Knjaz Miloš
- Official logo
- Native name: Књаз Милош
- Company type: Joint-stock company
- Industry: Beverages
- Founded: 21 December 2000; 25 years ago (Current form) 1811; 215 years ago (Founded)
- Headquarters: Južna industrijska zona bb, Aranđelovac, Serbia
- Area served: Worldwide
- Key people: Miloš Stojisavljević (General Manager)
- Products: Water, carbonated soft drinks, other non-alcoholic beverages
- Revenue: €71.50 million (2018)
- Net income: ▲€6.41 million (2018)
- Total assets: ▼€58.32 million (2018)
- Total equity: ▲€10.42 million (2018)
- Owner: Karlovarske mineralni vody (KMV) and PepsiCo (100%)
- Number of employees: 651 (2018)
- Website: knjaz.rs

= Knjaz Miloš =

Serbian carbonated mineral water

Knjaz Miloš (Књаз Милош, /sh/) is a Serbian carbonated mineral water producer and distributor based in Aranđelovac, Serbia.

In addition to its centerpiece Knjaz Miloš carbonated mineral water, the company also produces natural mineral water Aqua Viva, Guarana energy drink, a line of carbonated and still non-alcoholic beverages with fruit juice – ReMix Knjaz, Tube, Golf, and Gusto brands.

==History==

The beginning of the practice of using spring water goes back to the year 1811 when Dositej Obradović visited the spring and utilized its water for medical purposes.

Twenty-five years later, Russian experts and the chief of Sanitation of the Principality of Serbia, Dr. Emerih Lindemajer, carried out the first official analysis of the properties and quality of this mineral water. Impressed by the results and concurrent special medicinal properties of the water, they brought the first visitors to the source and launched the first organized exploitation of water.

In 1858, Serbian prince Miloš Obrenović placed the source under the protection of the state and decided to make a city in the area. As a sign of gratitude, the locals and visitors named the spring after the prince, upon which the concept of the industrial exploitation of Bukovička Spa's naturally carbonated water began to unfold.

Knjaz Miloš is bearing the name of Miloš Obrenović, Prince of Serbia from 1815 to 1839. It operates in its current form since 2000.

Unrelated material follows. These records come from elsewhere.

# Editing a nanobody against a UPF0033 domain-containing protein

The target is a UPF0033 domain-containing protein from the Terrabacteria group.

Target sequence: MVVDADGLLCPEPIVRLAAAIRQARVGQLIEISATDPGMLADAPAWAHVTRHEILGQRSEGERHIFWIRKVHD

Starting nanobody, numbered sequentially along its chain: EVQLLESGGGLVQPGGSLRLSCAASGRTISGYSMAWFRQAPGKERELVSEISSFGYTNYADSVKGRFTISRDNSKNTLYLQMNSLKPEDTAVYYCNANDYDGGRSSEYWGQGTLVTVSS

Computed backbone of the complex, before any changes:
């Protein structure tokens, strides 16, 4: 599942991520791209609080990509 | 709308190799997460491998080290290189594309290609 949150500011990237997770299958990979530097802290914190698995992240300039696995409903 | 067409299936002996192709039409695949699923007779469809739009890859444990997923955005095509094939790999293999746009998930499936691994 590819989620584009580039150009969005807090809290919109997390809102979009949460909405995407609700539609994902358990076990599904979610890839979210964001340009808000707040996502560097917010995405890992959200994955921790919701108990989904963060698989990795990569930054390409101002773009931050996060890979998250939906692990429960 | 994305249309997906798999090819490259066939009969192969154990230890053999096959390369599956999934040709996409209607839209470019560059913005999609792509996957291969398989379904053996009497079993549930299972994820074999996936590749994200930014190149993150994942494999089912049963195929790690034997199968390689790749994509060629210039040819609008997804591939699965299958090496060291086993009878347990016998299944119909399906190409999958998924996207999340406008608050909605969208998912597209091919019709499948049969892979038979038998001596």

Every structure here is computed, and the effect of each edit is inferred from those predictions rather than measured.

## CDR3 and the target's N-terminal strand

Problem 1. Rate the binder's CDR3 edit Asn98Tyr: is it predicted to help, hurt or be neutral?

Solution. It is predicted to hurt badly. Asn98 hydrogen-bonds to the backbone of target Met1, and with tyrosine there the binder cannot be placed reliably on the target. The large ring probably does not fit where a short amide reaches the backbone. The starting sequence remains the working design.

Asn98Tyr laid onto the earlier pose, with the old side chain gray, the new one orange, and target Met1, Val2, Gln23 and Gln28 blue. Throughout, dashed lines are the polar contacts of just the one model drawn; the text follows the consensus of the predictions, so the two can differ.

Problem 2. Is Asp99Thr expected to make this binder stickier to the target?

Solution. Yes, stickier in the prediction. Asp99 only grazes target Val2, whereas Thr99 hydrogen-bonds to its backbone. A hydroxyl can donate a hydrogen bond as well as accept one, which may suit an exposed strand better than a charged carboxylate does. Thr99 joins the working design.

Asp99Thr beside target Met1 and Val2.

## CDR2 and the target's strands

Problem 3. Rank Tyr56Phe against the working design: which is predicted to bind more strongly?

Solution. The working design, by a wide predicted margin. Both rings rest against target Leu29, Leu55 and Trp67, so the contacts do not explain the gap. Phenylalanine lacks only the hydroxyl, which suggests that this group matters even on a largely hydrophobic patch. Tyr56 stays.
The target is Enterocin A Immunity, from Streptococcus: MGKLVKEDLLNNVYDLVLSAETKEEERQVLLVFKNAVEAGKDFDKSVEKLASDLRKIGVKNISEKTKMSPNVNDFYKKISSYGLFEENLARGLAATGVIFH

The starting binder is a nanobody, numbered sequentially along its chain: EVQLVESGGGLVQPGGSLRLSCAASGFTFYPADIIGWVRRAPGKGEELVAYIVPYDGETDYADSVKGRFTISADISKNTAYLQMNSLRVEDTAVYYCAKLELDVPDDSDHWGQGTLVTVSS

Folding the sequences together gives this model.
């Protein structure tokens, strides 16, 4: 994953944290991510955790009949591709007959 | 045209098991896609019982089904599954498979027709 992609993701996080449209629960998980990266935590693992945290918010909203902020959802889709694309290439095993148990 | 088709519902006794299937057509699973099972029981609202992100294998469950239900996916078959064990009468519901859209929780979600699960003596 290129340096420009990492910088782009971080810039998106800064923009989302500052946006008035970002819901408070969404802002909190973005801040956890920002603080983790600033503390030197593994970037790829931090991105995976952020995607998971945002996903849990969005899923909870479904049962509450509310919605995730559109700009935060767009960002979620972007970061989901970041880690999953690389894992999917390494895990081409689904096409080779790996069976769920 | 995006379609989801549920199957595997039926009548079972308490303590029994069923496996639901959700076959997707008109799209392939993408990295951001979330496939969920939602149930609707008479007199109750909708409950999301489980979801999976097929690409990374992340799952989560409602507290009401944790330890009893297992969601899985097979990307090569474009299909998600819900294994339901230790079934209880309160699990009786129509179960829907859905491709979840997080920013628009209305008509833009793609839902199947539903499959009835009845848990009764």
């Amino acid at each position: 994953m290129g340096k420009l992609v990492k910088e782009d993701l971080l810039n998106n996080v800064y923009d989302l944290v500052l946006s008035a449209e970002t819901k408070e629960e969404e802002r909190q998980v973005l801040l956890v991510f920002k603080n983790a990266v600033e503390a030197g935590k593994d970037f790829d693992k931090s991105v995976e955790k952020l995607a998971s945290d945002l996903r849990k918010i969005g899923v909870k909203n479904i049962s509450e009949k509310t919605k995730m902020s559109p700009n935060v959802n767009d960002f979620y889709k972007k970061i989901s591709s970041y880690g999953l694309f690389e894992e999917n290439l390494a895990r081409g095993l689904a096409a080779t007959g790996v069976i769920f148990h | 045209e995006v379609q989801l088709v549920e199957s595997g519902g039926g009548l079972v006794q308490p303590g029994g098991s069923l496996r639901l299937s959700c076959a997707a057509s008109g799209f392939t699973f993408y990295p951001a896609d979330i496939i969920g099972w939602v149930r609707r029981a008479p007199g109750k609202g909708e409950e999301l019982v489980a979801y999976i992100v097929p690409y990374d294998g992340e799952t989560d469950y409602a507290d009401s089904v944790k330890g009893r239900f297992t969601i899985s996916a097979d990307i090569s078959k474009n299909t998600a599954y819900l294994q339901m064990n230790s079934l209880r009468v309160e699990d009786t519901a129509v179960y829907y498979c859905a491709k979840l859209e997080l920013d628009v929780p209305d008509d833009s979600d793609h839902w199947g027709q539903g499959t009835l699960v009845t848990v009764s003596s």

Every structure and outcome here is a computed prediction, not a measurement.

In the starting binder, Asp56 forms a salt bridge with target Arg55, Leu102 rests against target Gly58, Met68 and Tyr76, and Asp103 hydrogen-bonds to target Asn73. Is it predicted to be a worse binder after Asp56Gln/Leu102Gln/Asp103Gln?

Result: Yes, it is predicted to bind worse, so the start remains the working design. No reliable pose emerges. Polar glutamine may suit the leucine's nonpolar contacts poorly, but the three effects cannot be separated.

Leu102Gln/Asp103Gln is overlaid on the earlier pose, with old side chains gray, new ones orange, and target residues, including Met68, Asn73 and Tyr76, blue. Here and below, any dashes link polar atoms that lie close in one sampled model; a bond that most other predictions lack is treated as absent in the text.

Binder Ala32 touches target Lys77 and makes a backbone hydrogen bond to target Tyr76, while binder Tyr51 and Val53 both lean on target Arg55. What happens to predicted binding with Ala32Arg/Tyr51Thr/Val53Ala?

In 2004, the "FPP Balkan Limited" investment fund, part of London-based "FPP Group", became the majority owner in Knjaz Miloš. The takeover was done in two stages. In September 2004, "FPP Balkan Limited" bought through takeover bid a 25% stake in company's ownership structure. In December 2004, it launched another takeover bid and bought another 33% of shares, which made a total of €57 million investment for 58% of shares in company's ownership structure.

In January 2005, the "FPP Balkan Limited" added "Salford Investment Fund" as their partners. In December 2006, Knjaz Miloš a.d. obtained an ISO 22000 certification for food safety, thus way being able to put its products on European Union market.

In February 2015, "Salford Investment Fund" sold their interests in Knjaz Miloš to Mid Europa Partners. Since 2015, assets of Mid Europe Partners in Serbia which include Knjaz Miloš, Imlek and Bambi, are managed by "Moji Brendovi" consultant firm.

In 2019, a joint venture between the Czech Karlovarské Minerální Vody and PepsiCo agreed to acquire the company from Mid Europa Partners for undisclosed amount.